* [What to work on]: Every line containing the string "residues" should be returned from the records.

* [Extracted data entries]:

.....

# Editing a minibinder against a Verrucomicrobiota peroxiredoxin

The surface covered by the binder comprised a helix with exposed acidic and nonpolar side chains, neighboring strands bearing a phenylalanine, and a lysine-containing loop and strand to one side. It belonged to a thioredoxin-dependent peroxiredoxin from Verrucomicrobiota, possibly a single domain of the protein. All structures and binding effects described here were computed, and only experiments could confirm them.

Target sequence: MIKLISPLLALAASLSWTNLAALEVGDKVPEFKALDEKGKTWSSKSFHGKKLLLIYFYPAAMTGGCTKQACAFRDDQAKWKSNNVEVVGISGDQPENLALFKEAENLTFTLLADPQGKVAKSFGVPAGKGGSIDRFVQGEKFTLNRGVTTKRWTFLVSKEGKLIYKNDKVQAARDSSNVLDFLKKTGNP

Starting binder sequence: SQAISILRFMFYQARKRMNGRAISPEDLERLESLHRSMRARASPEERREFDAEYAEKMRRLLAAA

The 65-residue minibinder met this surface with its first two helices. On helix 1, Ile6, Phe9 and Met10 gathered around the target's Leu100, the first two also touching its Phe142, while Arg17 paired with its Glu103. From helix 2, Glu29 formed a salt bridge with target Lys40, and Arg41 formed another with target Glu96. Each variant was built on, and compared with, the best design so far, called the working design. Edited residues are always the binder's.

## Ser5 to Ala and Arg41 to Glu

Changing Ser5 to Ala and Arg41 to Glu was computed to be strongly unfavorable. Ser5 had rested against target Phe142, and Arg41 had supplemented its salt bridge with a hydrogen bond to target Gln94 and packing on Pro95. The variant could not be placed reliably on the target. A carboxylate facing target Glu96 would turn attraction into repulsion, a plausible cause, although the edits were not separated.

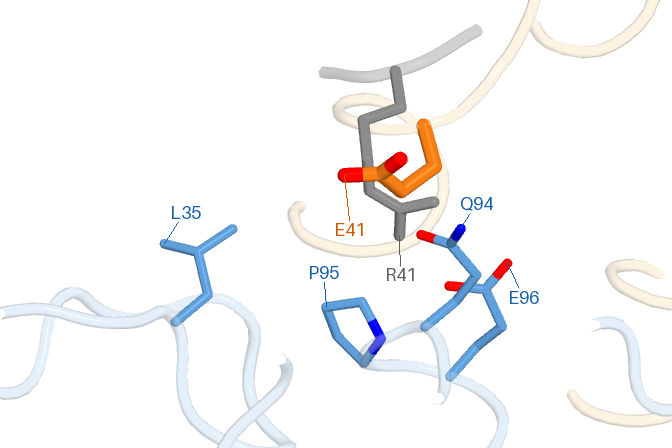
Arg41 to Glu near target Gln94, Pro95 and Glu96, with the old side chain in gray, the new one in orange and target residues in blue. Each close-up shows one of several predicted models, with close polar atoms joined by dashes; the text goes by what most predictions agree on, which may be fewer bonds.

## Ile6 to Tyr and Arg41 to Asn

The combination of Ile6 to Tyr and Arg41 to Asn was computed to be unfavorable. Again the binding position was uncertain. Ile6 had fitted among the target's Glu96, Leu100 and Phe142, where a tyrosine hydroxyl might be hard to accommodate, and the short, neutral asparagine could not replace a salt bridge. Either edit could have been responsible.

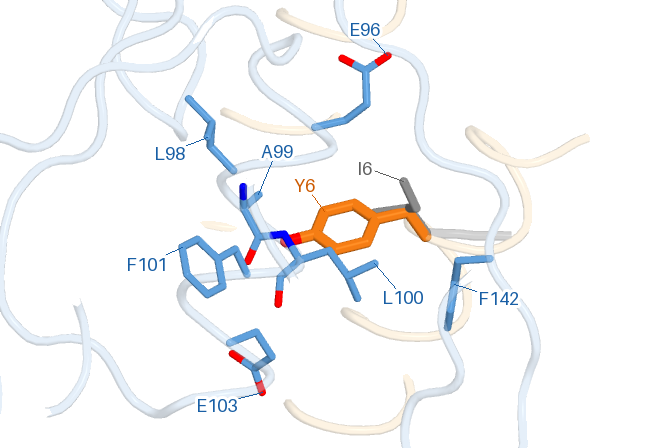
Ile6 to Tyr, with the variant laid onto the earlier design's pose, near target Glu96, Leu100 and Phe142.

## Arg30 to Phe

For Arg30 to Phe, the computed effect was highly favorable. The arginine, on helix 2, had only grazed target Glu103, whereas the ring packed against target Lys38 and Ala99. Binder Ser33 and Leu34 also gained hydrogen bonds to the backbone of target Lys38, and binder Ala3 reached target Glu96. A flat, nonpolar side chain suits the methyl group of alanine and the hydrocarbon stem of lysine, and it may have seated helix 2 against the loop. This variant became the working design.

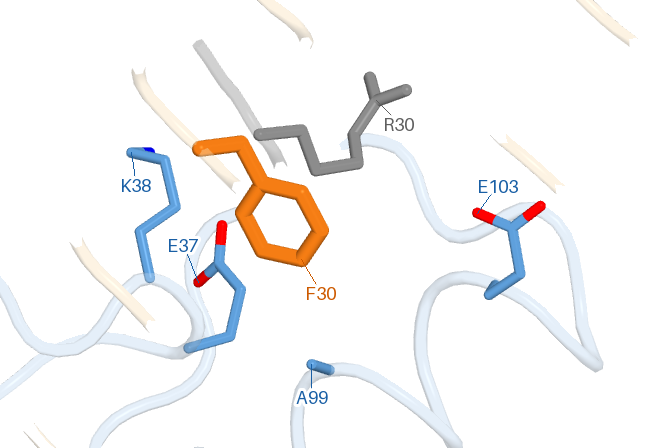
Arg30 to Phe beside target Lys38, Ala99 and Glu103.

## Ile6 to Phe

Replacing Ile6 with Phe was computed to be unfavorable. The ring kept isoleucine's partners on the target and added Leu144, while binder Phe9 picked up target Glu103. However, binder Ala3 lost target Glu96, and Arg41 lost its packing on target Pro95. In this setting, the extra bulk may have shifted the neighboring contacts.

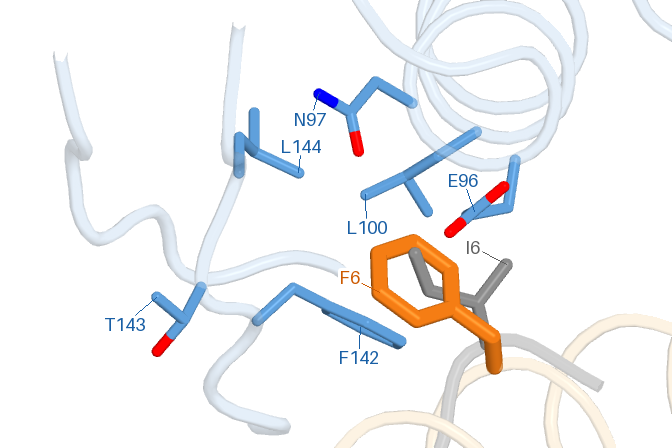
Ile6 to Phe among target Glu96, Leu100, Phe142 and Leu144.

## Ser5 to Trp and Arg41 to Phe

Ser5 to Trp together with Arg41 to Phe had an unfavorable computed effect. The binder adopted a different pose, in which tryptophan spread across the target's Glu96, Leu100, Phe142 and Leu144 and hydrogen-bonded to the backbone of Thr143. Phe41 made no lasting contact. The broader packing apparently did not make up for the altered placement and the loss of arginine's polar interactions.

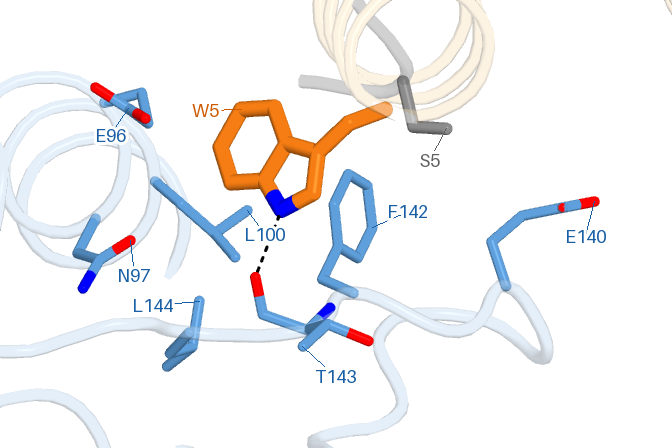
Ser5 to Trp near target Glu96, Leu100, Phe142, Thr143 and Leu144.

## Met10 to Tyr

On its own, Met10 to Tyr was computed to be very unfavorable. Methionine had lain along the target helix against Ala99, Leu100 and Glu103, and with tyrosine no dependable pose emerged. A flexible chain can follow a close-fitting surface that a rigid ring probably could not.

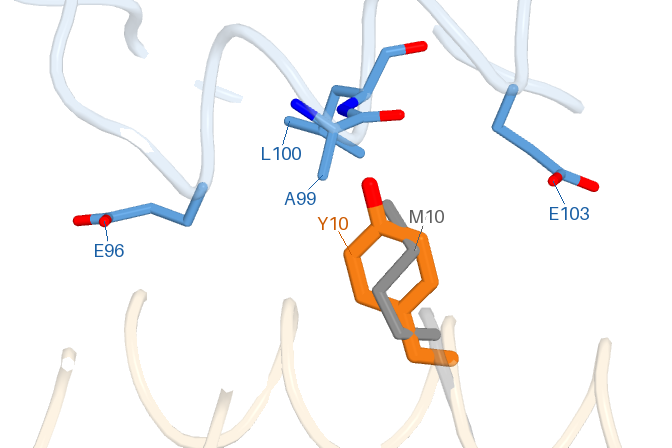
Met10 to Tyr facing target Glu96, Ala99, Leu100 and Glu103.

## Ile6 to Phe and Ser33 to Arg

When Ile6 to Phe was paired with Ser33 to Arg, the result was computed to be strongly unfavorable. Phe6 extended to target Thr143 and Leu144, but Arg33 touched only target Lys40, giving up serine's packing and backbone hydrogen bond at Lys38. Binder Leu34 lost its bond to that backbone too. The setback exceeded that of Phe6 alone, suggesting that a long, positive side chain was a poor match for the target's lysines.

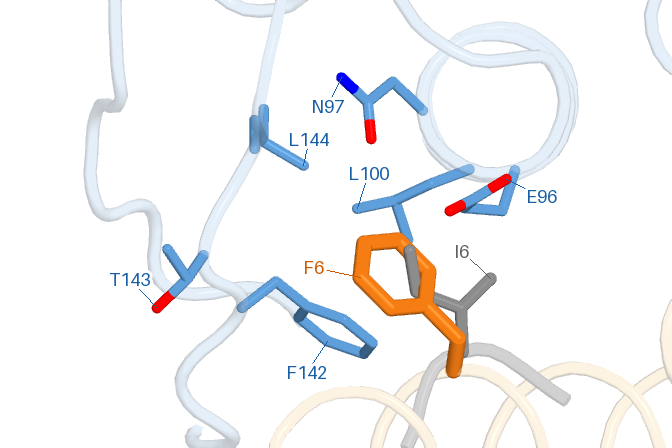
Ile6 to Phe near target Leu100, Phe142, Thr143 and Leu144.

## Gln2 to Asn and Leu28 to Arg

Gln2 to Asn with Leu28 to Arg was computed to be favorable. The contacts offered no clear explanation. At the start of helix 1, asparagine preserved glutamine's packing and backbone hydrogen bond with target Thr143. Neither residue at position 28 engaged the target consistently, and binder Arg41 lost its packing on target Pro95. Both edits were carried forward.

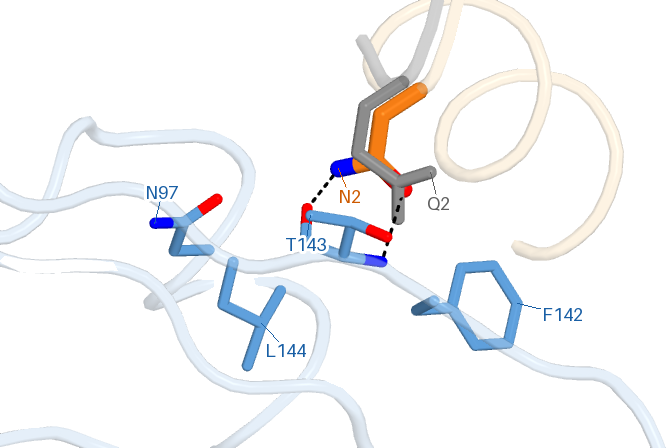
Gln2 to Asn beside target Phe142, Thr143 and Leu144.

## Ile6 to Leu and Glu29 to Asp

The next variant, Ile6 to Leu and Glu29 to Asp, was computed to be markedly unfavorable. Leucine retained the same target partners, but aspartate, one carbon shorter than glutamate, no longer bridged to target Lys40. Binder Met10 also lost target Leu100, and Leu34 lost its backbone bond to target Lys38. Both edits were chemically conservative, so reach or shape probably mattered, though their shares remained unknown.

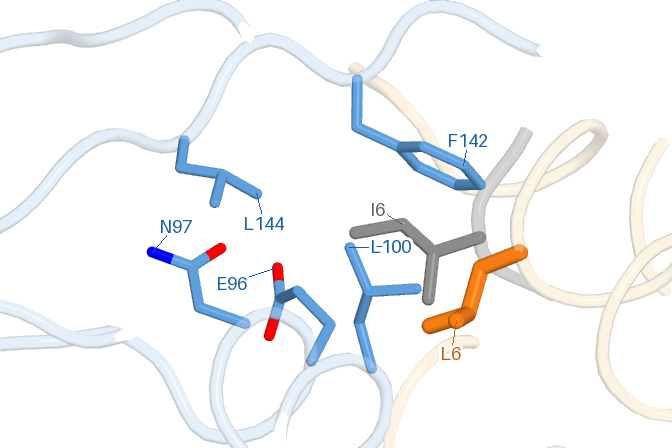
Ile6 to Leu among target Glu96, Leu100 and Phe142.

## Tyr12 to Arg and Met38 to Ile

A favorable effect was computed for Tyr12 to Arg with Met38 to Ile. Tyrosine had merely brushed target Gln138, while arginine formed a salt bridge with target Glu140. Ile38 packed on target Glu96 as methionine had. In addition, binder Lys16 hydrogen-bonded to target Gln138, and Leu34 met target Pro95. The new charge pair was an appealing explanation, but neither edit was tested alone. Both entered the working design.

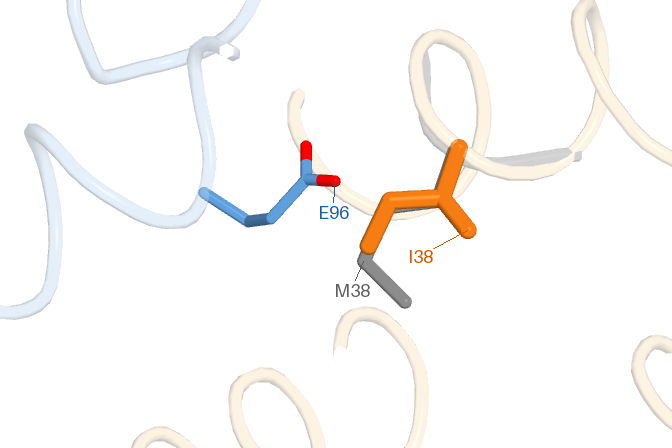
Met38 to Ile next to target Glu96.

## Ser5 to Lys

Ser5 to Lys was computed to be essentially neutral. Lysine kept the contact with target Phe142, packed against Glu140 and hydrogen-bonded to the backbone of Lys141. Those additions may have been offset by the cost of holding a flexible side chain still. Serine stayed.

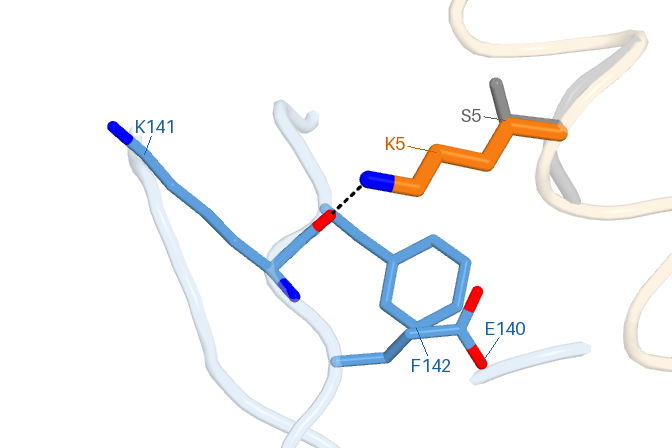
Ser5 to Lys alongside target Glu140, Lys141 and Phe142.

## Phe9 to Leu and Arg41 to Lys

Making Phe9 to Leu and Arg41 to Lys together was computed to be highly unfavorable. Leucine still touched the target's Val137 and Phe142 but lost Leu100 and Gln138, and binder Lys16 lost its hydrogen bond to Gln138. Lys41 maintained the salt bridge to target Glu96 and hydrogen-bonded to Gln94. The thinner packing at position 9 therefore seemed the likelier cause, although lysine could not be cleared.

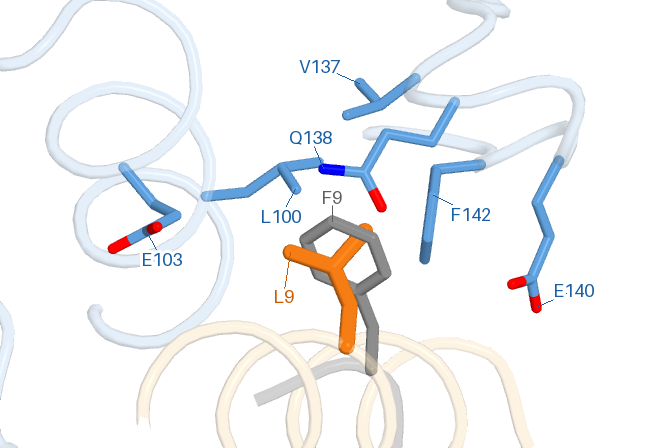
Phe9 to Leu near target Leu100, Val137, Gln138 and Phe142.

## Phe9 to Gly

.....

* [Response area]:
The 65-residue minibinder met this surface with its first two helices. On helix 1, Ile6, Phe9 and Met10 gathered around the target's Leu100, the first two also touching its Phe142, while Arg17 paired with its Glu103. From helix 2, Glu29 formed a salt bridge with target Lys40, and Arg41 formed another with target Glu96. Each variant was built on, and compared with, the best design so far, called the working design. Edited residues are always the binder's.
Arg41 to Glu near target Gln94, Pro95 and Glu96, with the old side chain in gray, the new one in orange and target residues in blue. Each close-up shows one of several predicted models, with close polar atoms joined by dashes; the text goes by what most predictions agree on, which may be fewer bonds.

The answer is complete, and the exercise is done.